- [Task statement]: Find the string "containing" in the listing below and return each line it appears in.

___ Source data ___

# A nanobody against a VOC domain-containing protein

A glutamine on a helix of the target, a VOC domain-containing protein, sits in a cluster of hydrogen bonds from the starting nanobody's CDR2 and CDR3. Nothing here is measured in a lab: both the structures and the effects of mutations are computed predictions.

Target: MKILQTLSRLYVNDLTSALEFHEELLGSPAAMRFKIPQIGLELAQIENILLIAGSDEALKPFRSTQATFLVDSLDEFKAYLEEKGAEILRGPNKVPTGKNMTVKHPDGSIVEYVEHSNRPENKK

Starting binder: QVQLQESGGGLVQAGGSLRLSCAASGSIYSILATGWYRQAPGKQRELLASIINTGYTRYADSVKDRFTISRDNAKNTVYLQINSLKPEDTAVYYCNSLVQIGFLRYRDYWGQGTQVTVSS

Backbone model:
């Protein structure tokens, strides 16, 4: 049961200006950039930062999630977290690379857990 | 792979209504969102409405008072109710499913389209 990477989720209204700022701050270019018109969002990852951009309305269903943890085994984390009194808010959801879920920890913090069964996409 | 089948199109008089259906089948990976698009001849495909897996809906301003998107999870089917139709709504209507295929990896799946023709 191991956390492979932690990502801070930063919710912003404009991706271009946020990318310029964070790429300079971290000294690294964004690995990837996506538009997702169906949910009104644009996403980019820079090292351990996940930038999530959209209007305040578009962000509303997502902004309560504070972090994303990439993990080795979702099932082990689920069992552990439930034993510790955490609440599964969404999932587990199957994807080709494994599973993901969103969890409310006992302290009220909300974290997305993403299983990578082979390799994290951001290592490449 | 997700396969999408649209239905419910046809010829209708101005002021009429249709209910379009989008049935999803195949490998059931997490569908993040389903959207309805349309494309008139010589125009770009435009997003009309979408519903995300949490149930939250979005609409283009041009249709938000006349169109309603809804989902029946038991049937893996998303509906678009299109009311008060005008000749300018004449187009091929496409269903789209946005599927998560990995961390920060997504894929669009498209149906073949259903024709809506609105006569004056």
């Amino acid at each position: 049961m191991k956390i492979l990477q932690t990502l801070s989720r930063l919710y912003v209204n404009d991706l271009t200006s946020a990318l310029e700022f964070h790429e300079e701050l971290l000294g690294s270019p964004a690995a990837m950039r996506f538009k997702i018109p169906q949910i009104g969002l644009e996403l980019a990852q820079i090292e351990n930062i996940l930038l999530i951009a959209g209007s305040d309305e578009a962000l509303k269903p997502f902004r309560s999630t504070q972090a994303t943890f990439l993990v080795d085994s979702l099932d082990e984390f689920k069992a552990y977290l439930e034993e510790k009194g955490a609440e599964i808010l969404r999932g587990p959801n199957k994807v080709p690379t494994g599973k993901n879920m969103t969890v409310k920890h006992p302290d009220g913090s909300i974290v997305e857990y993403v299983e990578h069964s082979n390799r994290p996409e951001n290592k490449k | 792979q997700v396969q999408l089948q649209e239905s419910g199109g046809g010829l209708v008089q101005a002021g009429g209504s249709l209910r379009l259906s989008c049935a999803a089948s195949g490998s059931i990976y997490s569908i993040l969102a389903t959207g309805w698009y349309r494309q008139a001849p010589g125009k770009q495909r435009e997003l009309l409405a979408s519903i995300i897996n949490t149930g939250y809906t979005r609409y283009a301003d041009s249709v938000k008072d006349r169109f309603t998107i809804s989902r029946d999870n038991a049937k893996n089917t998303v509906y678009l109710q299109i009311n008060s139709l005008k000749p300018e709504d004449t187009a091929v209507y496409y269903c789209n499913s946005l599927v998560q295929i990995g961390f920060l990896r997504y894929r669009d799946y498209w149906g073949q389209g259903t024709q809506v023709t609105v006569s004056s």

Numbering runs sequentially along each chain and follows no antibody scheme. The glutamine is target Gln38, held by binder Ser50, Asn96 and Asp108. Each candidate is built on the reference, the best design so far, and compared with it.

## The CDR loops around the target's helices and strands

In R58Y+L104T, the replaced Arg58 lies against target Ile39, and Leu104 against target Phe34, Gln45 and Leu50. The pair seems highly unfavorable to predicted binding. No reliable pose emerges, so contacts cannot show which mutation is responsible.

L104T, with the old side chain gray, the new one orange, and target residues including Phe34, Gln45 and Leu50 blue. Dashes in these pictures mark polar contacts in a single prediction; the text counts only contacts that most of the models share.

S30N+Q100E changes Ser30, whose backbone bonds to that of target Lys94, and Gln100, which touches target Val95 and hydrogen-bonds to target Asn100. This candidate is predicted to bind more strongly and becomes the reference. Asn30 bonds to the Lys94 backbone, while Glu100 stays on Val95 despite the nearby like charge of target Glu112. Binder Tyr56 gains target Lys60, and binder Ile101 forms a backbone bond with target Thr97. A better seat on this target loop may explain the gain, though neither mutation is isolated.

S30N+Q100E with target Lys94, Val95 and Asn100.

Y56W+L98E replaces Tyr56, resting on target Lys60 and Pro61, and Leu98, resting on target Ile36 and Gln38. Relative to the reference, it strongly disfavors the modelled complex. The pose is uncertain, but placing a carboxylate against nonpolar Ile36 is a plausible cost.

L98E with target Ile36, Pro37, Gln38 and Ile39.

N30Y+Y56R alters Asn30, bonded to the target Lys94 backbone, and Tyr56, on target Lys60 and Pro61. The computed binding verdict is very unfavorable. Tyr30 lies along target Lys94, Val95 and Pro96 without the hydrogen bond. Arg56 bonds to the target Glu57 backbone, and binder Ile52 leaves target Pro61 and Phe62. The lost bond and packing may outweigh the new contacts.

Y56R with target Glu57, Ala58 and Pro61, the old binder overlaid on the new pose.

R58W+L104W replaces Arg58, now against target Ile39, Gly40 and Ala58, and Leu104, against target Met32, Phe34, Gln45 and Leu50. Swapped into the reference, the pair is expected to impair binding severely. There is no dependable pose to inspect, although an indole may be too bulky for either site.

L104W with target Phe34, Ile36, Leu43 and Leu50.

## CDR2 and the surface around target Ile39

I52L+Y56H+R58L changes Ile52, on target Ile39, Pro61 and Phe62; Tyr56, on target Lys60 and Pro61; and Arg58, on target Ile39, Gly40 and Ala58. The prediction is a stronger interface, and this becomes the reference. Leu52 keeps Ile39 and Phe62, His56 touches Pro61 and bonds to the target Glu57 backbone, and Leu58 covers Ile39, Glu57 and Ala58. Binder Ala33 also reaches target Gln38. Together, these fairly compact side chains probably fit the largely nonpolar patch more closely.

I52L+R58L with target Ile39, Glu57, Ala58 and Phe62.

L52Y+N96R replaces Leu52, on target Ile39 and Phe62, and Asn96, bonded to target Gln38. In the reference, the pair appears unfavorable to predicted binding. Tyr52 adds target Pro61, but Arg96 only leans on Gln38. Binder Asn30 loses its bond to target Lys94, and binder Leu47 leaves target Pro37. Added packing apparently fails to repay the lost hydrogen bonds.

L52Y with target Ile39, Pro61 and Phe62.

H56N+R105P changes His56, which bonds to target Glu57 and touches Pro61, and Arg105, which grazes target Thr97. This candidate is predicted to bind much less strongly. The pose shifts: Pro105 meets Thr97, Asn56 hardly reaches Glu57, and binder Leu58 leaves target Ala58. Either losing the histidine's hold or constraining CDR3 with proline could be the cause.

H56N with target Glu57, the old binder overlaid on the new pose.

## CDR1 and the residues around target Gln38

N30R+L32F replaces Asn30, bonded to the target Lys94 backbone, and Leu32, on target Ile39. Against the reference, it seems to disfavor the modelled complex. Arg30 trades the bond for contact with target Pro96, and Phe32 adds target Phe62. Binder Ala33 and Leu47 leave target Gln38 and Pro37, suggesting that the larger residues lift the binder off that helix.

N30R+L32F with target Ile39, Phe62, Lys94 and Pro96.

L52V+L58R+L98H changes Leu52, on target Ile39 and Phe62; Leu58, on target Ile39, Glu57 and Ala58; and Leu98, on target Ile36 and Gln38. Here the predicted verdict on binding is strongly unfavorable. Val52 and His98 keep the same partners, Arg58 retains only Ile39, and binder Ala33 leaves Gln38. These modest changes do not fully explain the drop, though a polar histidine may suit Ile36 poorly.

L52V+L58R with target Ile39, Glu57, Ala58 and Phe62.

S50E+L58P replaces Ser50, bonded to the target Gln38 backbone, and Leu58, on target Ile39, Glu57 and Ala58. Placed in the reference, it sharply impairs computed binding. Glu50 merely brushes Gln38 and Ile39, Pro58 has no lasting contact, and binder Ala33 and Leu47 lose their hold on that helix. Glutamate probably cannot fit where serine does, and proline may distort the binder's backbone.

___
___ Source data ___

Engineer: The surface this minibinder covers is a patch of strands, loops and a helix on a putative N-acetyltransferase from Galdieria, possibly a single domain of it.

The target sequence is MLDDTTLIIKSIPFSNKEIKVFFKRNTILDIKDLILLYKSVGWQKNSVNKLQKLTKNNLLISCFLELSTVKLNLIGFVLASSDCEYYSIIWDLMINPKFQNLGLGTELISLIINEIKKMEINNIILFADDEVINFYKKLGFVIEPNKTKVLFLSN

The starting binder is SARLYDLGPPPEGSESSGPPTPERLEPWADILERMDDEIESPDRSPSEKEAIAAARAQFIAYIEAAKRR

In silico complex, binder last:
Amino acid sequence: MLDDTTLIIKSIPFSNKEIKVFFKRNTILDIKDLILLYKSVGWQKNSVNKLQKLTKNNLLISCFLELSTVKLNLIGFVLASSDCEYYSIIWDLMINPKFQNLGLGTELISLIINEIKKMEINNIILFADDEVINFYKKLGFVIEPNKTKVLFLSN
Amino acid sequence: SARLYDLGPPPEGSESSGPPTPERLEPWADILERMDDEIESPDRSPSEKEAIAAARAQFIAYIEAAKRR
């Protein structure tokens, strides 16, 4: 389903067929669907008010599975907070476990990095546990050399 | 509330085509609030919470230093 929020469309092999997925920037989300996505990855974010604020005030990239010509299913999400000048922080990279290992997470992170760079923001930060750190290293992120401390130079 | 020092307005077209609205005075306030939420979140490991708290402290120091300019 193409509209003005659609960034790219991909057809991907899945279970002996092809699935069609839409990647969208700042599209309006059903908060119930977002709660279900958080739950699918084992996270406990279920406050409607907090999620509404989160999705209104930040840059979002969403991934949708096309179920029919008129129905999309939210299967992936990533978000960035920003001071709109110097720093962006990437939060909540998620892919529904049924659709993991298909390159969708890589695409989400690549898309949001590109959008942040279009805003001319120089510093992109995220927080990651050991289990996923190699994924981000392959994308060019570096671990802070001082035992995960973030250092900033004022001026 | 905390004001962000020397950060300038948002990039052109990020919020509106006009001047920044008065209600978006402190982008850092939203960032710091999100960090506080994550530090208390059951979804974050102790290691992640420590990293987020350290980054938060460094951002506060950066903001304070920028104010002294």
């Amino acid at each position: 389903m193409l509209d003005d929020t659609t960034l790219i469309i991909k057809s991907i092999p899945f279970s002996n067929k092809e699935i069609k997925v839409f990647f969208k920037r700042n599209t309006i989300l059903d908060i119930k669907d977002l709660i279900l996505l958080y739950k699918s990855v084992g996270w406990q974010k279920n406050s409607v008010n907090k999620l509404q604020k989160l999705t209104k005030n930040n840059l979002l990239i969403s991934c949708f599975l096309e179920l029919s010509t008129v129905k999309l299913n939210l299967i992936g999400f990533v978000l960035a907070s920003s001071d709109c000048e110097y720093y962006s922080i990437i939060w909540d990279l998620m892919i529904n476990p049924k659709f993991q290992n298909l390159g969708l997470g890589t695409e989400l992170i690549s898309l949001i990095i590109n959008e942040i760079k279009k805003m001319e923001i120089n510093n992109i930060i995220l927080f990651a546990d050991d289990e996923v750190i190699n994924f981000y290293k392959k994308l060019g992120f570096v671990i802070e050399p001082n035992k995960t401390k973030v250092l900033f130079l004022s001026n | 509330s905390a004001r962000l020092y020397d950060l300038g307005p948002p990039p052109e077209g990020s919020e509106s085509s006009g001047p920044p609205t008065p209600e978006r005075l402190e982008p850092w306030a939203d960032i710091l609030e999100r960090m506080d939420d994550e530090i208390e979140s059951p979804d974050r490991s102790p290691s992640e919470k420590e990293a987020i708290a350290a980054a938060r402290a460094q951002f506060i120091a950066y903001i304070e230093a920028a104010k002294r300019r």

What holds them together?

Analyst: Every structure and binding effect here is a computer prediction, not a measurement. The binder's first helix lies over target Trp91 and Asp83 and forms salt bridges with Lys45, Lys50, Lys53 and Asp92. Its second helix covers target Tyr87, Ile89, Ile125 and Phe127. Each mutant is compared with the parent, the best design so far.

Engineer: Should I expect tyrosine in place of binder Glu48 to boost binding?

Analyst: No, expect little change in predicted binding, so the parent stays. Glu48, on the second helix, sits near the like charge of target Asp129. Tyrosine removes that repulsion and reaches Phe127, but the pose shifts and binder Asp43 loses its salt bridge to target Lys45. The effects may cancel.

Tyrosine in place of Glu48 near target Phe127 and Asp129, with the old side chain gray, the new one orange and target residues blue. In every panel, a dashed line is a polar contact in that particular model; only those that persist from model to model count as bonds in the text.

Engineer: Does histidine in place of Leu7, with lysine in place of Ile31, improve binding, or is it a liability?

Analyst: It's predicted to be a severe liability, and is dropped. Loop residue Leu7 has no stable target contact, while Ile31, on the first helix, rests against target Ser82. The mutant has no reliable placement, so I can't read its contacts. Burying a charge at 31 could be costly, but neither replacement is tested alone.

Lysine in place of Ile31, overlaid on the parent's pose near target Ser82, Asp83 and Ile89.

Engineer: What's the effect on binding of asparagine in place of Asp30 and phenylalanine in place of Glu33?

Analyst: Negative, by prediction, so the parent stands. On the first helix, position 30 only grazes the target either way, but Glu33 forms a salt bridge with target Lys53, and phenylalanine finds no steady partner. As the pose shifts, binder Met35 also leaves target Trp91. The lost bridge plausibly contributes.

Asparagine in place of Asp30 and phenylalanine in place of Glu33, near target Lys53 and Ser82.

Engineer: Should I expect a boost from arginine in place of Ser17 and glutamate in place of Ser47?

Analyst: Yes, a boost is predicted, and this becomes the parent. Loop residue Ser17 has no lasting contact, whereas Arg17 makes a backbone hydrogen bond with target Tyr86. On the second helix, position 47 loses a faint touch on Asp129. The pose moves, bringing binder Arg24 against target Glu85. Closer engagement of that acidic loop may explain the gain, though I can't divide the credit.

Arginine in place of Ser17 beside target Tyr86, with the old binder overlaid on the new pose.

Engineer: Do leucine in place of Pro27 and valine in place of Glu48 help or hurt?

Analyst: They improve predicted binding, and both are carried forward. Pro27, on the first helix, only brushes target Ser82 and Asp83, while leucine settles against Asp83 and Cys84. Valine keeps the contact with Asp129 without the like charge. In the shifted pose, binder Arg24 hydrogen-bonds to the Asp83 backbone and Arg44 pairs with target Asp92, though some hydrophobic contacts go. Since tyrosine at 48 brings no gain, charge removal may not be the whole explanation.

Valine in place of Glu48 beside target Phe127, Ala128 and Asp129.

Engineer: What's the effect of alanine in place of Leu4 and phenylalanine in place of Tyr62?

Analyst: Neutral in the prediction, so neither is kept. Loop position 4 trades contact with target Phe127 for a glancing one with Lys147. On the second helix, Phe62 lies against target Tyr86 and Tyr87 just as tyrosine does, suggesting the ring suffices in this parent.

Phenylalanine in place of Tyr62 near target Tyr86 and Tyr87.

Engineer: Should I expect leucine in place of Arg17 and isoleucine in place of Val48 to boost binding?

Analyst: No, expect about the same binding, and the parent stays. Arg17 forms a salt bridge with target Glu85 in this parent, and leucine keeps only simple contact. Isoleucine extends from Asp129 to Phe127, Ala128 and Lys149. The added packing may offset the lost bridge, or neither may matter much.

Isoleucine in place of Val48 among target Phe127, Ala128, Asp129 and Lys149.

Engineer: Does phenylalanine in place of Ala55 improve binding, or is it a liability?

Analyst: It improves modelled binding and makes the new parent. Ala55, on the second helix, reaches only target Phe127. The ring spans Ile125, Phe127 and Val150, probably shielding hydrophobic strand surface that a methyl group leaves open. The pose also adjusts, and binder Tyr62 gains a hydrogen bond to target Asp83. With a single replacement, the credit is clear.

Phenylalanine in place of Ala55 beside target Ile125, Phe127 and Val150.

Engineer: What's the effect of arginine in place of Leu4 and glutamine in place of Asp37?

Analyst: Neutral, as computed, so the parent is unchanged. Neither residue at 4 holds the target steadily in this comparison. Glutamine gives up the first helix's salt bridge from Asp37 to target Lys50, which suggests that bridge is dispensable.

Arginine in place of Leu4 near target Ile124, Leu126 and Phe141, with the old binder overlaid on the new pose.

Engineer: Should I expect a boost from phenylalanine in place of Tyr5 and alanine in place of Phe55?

___

- [Task result]:
# A nanobody against a VOC domain-containing protein
A glutamine on a helix of the target, a VOC domain-containing protein, sits in a cluster of hydrogen bonds from the starting nanobody's CDR2 and CDR3. Nothing here is measured in a lab: both the structures and the effects of mutations are computed predictions.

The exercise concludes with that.